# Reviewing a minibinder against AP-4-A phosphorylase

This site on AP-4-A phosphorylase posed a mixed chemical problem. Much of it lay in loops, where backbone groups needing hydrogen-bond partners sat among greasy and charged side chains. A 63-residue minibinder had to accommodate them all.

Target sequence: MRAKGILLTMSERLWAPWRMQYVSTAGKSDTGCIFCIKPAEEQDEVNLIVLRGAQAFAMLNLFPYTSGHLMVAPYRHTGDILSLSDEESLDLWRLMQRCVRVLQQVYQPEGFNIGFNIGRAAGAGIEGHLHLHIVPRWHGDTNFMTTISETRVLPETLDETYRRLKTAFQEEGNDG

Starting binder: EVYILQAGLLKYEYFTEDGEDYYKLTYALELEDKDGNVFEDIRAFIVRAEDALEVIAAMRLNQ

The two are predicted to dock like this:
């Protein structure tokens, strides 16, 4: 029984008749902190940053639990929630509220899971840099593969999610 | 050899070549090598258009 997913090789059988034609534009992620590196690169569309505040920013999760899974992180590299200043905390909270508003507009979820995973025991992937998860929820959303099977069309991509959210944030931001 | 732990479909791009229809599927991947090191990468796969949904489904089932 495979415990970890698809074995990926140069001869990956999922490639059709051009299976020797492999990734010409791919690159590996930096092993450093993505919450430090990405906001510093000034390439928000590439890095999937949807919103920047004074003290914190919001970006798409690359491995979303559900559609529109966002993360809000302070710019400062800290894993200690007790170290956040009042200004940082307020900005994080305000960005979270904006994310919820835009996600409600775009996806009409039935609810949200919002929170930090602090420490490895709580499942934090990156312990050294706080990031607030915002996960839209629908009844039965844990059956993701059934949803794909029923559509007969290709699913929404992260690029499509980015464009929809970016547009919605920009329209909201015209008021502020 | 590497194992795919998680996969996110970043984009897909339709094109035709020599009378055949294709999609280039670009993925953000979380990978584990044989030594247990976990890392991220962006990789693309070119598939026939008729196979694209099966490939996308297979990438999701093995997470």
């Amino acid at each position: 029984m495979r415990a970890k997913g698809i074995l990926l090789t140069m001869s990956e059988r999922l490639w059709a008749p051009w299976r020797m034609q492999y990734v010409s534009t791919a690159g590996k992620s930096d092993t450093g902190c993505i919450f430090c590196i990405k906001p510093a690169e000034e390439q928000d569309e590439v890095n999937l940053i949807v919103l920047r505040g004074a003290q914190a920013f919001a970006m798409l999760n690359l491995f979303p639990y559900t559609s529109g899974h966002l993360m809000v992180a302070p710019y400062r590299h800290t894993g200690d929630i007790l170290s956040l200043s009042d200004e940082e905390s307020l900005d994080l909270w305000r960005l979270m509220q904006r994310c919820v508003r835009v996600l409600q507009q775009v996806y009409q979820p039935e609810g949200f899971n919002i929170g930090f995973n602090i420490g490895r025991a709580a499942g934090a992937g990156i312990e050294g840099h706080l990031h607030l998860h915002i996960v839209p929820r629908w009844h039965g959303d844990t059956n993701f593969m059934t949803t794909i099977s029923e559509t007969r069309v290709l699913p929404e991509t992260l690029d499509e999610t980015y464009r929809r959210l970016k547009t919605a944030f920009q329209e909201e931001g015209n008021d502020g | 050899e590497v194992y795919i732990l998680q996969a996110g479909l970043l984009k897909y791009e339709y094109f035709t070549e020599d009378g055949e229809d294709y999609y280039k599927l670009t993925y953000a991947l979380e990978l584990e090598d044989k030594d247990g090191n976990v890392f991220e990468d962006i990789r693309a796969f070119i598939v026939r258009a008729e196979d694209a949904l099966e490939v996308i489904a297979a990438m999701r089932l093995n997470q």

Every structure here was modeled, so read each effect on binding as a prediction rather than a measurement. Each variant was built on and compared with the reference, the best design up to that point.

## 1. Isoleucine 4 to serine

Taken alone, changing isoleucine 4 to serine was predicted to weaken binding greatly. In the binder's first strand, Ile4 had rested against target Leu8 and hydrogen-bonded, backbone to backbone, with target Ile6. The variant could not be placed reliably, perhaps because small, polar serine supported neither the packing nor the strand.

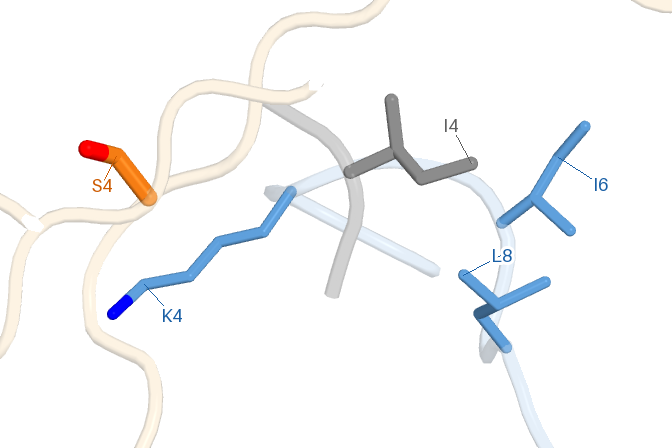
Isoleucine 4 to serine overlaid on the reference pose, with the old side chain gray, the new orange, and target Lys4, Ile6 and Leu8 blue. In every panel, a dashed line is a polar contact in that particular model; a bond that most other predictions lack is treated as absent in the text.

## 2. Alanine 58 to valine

^^^^^^^^^^^^^^^^

Omit all pictures, and repeat exactly the lines from the line containing "Taken alone, changing" through the end of the data.

Answer box ▸
Taken alone, changing isoleucine 4 to serine was predicted to weaken binding greatly. In the binder's first strand, Ile4 had rested against target Leu8 and hydrogen-bonded, backbone to backbone, with target Ile6. The variant could not be placed reliably, perhaps because small, polar serine supported neither the packing nor the strand.

Isoleucine 4 to serine overlaid on the reference pose, with the old side chain gray, the new orange, and target Lys4, Ile6 and Leu8 blue. In every panel, a dashed line is a polar contact in that particular model; a bond that most other predictions lack is treated as absent in the text.

## 2. Alanine 58 to valine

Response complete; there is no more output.